Securitronics, based in Rochester, NY, is a system integrations company that designs, installs, and services electronic security systems for the access control, video surveillance, and intrusion marketplace. The company has nimbly responded to the pandemic by expanding their access control offering and previously installed systems to include technology that manages entry based on facial recognition (to ensure that masks are being worn) and thermal scanning (to ensure the requested entrant doesn’t have a temperature). This new offering is not only helping Securitronics thrive during COVID, it’s eliminating costs for clients and keeping employees safer.
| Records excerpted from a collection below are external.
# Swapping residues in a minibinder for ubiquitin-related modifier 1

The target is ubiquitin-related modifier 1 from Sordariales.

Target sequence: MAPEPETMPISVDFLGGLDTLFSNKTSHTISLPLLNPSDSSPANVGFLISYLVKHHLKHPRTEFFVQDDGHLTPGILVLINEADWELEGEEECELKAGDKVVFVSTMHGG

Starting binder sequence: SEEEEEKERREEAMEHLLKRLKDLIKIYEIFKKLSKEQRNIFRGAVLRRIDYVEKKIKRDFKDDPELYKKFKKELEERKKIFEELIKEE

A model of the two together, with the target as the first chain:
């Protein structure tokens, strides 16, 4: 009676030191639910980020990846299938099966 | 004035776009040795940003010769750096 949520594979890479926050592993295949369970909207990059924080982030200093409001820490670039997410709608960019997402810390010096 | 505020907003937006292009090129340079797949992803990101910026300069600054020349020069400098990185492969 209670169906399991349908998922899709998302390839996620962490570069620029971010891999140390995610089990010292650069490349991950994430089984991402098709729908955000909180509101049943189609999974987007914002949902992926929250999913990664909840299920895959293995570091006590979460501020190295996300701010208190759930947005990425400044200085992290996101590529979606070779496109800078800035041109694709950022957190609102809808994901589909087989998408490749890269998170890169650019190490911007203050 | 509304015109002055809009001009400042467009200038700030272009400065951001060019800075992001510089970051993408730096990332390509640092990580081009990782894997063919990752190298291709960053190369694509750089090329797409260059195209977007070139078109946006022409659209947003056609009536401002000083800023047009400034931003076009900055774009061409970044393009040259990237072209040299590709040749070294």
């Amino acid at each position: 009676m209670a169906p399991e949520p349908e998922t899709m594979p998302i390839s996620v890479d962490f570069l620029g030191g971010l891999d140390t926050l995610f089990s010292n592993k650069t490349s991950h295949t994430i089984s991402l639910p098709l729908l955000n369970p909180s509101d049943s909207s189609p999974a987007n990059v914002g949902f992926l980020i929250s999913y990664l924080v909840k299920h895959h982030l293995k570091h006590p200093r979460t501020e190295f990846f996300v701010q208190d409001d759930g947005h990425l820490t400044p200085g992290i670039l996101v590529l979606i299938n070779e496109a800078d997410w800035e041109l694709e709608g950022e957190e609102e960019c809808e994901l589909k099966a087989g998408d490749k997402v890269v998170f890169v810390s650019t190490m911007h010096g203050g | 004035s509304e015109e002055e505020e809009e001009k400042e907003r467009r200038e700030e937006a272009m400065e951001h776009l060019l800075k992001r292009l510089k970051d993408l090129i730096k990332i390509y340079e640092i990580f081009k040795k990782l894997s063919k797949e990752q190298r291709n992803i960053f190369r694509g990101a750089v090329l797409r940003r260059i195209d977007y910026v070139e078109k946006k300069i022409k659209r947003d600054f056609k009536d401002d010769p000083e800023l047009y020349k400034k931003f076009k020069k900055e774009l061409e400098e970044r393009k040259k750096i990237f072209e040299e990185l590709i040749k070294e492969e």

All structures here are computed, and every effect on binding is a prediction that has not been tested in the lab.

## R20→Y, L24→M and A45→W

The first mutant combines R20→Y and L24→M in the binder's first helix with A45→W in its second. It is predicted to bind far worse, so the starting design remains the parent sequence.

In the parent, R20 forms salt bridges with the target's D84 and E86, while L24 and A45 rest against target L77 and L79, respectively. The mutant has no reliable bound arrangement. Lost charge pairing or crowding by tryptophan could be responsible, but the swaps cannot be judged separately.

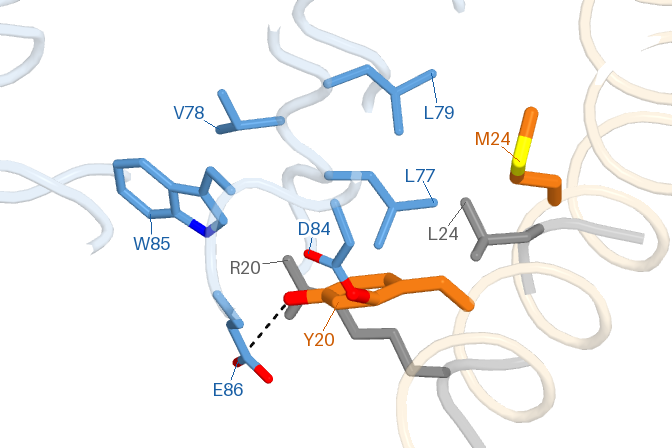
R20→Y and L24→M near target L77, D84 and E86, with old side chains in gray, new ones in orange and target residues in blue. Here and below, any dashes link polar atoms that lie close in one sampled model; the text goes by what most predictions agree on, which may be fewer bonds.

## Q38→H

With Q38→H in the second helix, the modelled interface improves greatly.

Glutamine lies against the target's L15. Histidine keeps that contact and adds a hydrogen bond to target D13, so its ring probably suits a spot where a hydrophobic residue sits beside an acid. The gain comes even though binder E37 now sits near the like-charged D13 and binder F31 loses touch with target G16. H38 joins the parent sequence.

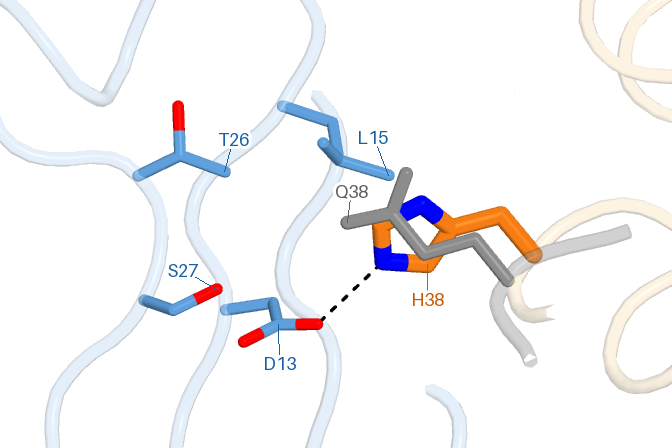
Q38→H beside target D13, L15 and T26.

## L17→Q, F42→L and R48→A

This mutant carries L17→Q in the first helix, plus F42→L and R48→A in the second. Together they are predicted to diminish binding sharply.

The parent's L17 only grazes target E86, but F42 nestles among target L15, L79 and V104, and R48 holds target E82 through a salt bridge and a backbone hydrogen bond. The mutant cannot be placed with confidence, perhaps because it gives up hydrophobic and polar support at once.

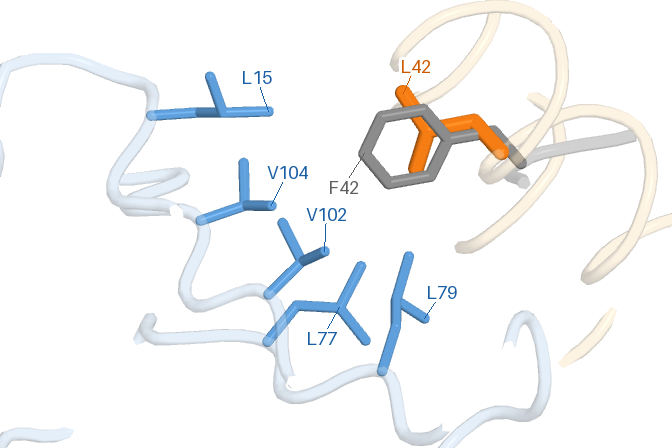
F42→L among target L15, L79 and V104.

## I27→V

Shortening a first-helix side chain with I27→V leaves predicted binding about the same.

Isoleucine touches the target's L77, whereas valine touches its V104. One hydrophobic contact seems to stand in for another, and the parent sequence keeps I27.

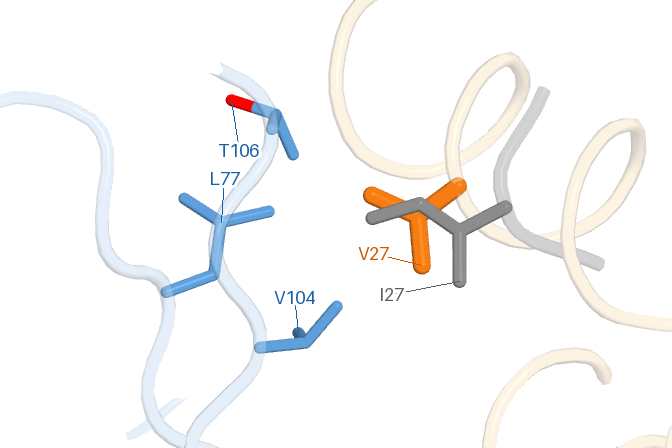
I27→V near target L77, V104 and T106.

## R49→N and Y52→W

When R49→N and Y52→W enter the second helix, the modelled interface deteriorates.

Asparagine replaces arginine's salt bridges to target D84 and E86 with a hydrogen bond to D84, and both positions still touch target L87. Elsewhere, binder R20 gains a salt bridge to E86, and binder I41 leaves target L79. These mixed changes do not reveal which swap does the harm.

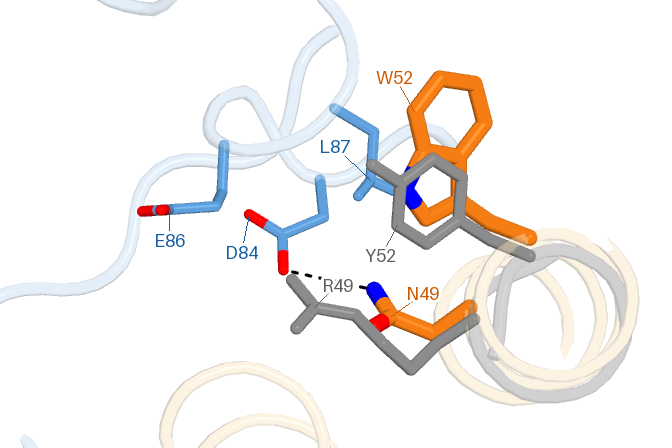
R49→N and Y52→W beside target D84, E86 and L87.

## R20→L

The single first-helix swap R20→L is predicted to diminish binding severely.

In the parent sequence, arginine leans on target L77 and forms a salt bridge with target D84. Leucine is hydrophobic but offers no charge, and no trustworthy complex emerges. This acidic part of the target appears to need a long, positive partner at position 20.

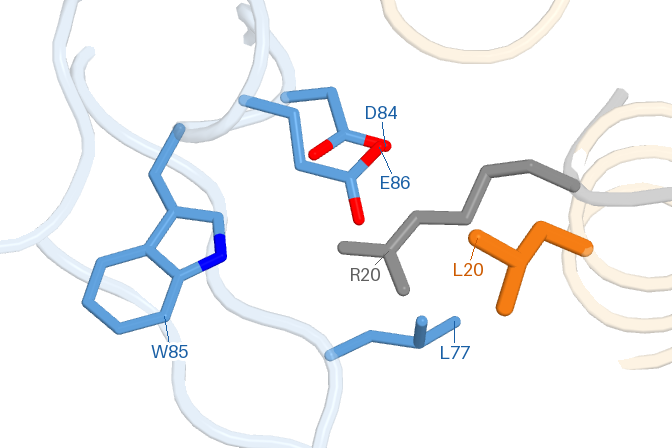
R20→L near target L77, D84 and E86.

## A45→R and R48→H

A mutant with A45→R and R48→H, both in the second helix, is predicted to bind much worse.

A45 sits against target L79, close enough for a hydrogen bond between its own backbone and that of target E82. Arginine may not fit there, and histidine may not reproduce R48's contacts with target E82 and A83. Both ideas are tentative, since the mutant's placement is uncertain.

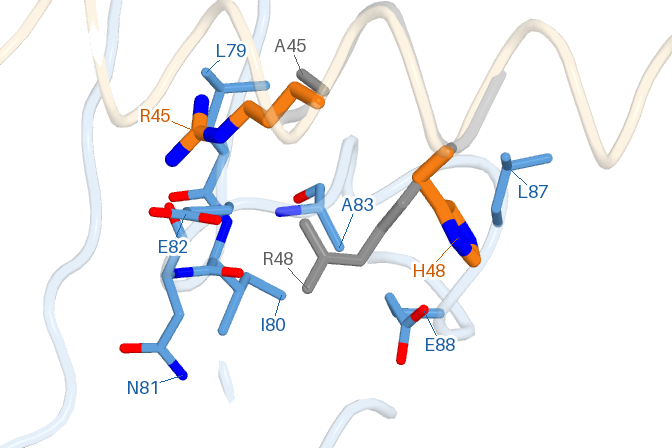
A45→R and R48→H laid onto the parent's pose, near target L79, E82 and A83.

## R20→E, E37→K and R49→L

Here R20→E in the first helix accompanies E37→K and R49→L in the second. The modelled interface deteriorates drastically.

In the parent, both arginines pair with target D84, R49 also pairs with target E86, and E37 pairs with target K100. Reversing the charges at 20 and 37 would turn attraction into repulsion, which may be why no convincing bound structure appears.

Securitronics had a client with a facility that had reduced access to a single entry point due to the pandemic. “With entry points reduced to one, they were still looking at three people on staff taking temperatures and screening during normal hours—a first and second shift. Even with their small hourly wages, you’re looking at three times 30K annually, for a total of around 90,000 just to manage the door,” says Terry Rivet, President of Securitronics. “Not only are you putting all those employees at risk, but it’s also very expensive.”
To eliminate that cost and help keep everyone safe, Securitronics turned to Atlanta-based ZKTeco and the company’s SpeedFace biometric readers, which feature both a facial recognition reader and a thermal camera. When someone stands within 12 to 24 inches of the device, it recognizes if they are a person in the database or a visitor, and the thermal camera takes and displays their temperature. The readers can be customized to ask a series of screening questions as well. If someone has a temperature that is above the programmable threshold, the reader will alert via a voice prompt that they have an elevated temperature and trigger a red light, at which point they will have to go through a secondary procedure to be admitted. If they are below the threshold, a green validation light is given, the door is unlocked, and they are admitted to the building.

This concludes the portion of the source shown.